= Valiathan =

Valiathan, alternatively Vallyathan, is a title, and now family name, held by a group of Nair families, all branches along the matrilineal line of the main Valiathan family, who are known as the Valiathan.

According to legend, it is said that the Maharajah Marthanda Varma of Travancore sought the help of the Vattaparambil, later Valiathan, family in order to overcome the powerful clan of Ettuveetil Pillamar, the Lords of the Eight Houses. The Maharajah and his heir apparent, the popular Dharmarajah, therefore addressed the oldest, and most powerful, lady of the Vattaparambil House as Valiyamma. Later the lord of the House died in battle against the Ettuveetil Pillamar, leaving the family without a head figure. When Marthanda Varma finally became king, he gave the title of "Valiathan" to the family.

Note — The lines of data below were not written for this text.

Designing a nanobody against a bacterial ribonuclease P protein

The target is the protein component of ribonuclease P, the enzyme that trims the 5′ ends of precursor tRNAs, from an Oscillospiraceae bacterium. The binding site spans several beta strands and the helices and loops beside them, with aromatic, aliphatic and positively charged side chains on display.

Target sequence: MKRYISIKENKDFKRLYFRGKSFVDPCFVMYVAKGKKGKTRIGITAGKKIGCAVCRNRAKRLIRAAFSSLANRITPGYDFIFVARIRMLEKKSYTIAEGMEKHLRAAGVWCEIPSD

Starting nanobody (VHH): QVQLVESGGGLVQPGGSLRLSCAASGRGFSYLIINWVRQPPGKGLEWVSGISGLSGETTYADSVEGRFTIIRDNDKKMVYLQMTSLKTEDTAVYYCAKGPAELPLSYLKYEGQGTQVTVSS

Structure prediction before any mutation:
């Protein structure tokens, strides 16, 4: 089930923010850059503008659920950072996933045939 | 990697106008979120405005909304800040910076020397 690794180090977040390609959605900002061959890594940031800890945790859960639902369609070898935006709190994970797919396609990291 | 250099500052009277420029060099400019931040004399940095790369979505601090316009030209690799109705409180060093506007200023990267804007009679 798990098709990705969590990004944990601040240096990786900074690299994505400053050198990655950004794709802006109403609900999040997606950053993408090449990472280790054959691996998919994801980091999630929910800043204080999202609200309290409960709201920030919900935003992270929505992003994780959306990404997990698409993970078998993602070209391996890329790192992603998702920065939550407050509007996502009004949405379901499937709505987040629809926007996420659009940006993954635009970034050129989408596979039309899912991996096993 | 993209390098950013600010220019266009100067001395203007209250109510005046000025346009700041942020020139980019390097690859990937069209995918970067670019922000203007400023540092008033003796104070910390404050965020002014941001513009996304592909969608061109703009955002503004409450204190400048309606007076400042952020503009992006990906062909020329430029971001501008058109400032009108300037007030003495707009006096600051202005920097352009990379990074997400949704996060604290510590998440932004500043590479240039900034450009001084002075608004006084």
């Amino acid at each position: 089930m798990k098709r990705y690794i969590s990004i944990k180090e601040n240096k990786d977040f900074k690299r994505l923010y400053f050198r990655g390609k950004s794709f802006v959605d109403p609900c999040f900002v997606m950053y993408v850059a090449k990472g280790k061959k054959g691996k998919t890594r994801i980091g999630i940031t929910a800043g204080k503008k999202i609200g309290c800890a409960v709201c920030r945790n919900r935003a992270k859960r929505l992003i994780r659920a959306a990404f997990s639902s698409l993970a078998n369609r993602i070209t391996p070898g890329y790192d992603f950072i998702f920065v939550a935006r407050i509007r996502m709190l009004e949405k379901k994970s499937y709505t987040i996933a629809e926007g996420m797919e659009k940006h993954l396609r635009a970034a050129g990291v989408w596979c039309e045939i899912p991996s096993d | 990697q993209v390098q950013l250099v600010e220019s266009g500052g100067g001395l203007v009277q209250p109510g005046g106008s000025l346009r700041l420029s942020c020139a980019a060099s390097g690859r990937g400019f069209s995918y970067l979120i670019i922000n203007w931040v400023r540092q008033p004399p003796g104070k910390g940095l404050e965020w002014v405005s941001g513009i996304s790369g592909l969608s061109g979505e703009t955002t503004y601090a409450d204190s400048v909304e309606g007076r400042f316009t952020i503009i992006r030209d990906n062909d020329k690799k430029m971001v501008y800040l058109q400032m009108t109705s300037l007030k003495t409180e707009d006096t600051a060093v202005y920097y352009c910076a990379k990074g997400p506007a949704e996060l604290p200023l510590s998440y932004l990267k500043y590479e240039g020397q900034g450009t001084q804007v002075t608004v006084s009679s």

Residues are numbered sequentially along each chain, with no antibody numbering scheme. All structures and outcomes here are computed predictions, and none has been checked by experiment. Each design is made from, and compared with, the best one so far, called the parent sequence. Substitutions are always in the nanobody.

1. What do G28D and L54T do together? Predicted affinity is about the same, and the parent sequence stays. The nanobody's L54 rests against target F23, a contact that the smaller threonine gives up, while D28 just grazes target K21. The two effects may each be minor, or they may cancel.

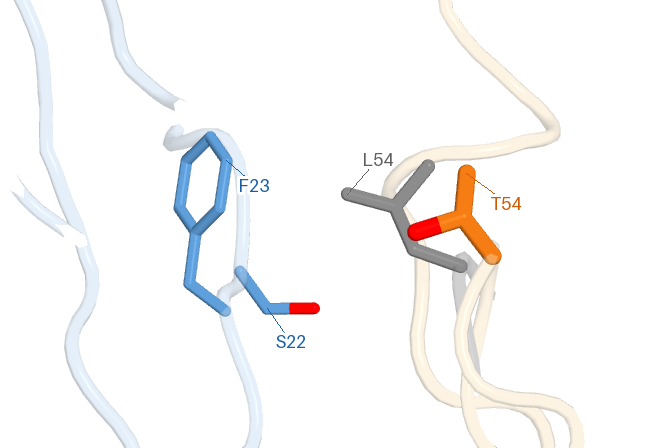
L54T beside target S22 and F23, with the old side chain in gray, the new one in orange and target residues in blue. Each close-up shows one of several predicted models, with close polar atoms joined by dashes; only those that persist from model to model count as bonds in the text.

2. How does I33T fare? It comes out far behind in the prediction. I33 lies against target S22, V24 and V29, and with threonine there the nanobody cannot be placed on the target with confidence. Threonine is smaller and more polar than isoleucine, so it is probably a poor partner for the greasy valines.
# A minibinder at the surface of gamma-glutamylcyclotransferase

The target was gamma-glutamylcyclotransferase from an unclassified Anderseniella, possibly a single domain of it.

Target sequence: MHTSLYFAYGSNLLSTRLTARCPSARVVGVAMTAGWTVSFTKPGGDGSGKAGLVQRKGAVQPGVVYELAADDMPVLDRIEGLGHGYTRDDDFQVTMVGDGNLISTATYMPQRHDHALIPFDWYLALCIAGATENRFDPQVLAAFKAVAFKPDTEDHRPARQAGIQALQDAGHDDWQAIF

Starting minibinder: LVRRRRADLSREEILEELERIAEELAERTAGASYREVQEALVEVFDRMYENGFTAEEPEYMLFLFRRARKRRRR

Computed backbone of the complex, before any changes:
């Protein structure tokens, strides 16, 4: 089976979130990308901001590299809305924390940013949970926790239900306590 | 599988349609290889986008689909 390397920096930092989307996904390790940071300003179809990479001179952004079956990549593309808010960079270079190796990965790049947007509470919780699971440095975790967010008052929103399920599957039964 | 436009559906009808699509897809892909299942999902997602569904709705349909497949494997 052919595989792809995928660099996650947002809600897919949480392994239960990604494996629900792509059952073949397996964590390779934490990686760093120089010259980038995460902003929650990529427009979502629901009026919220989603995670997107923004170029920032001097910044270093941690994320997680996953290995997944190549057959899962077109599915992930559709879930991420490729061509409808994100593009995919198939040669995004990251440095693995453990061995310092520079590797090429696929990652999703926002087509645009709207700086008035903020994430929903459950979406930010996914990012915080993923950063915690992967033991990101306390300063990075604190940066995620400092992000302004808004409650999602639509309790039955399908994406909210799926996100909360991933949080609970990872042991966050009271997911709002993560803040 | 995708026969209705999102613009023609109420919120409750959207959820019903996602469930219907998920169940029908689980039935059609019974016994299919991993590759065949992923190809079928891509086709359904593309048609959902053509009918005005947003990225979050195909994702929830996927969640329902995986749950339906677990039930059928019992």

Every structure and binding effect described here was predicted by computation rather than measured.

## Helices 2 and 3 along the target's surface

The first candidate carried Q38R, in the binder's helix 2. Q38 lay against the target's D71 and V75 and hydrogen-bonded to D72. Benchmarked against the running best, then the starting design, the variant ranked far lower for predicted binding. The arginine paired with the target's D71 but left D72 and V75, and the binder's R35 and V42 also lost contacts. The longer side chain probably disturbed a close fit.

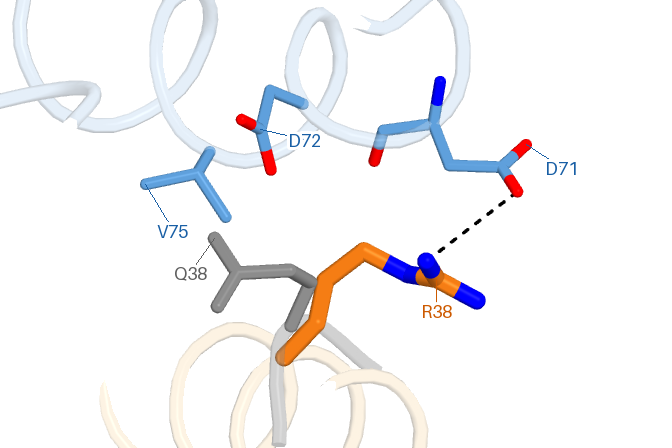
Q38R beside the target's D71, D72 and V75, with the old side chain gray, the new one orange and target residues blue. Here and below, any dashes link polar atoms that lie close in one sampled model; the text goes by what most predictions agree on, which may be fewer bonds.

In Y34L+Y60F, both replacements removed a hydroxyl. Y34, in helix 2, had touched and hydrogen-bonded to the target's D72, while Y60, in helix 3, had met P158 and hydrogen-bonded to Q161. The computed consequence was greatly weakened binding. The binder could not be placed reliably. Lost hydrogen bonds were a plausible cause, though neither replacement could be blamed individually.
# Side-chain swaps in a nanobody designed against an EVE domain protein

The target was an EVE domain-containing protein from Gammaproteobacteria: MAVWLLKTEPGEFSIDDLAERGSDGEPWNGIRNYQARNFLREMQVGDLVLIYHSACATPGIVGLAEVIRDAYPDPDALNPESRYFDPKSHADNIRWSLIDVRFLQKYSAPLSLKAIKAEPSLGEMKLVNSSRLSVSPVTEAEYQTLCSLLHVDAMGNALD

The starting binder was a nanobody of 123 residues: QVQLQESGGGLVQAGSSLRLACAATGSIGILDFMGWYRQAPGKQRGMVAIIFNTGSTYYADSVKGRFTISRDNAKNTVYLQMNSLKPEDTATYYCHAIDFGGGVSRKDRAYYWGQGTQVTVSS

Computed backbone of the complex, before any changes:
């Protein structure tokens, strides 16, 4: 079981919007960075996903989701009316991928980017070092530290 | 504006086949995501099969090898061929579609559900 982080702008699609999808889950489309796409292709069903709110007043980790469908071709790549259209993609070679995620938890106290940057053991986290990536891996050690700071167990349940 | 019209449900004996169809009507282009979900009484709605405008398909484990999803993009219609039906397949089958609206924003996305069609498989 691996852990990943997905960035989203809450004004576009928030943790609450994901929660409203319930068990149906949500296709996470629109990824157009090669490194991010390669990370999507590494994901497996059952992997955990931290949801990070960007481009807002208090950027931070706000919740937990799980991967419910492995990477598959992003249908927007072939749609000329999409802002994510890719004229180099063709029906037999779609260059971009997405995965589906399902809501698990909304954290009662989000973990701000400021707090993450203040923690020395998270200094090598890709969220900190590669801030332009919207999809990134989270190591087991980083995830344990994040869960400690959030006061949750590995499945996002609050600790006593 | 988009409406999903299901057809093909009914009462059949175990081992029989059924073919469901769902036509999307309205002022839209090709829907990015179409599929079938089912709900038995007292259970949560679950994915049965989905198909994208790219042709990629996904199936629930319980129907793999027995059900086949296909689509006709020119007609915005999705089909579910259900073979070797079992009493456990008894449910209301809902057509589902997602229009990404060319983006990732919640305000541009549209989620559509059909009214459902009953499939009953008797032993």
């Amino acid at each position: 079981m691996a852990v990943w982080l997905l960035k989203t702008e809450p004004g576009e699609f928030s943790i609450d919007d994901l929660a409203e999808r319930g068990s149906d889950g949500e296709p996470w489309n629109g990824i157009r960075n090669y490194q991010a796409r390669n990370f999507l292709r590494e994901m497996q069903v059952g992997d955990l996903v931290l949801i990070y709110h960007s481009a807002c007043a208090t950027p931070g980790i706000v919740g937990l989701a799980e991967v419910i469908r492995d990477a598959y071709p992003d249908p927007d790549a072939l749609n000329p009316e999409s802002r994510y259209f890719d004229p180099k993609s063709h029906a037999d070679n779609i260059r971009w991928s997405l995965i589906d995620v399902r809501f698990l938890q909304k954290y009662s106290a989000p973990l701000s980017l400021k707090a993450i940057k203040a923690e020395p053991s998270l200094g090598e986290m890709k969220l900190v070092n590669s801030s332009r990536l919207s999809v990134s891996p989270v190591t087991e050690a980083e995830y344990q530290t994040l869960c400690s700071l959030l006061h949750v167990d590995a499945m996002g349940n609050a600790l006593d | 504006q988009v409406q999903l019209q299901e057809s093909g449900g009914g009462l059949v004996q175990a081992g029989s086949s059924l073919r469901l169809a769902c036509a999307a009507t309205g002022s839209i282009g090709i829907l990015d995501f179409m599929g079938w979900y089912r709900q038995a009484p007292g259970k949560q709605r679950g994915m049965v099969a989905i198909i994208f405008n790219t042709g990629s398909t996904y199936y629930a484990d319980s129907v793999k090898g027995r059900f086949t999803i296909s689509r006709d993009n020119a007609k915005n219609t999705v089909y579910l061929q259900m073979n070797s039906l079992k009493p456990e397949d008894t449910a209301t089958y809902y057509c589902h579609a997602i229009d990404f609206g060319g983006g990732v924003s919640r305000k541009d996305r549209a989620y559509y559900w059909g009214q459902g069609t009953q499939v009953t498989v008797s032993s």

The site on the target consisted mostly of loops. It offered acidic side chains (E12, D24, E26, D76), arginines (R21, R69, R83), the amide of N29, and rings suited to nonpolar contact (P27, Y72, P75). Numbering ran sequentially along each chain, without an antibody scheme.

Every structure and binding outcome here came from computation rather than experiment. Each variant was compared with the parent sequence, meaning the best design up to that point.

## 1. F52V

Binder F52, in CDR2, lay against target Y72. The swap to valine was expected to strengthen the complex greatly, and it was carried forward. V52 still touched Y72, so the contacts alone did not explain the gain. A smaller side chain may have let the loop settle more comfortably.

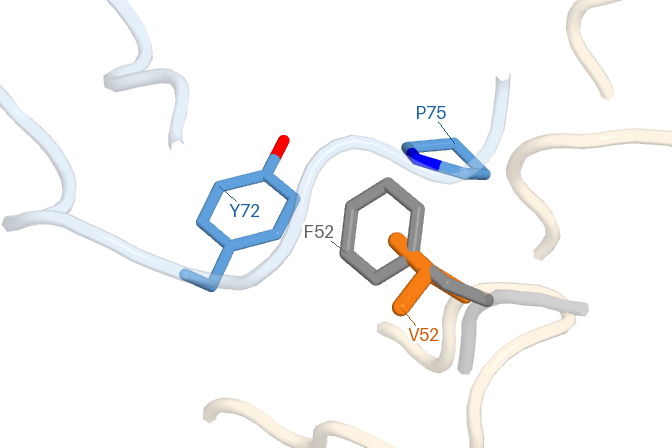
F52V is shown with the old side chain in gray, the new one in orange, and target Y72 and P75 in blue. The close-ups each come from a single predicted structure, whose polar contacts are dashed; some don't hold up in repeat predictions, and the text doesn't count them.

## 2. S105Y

The family is based in Keerikad (Fort Vattaparambil). They also have branches in Thiruvalla and Pandalam. The Thiruvalla branch had marital relations with the Nedumpuram royal family there while the Pandalam family, known as Thottathil, had relations with the Royal Family of Pandalam.

Today, these three families, known collectively as the Valiathans, constitute a subcaste of the Nair community. They are not permitted to intermarry as they are matrilineal branches of the same family under the Marumakkathayam law.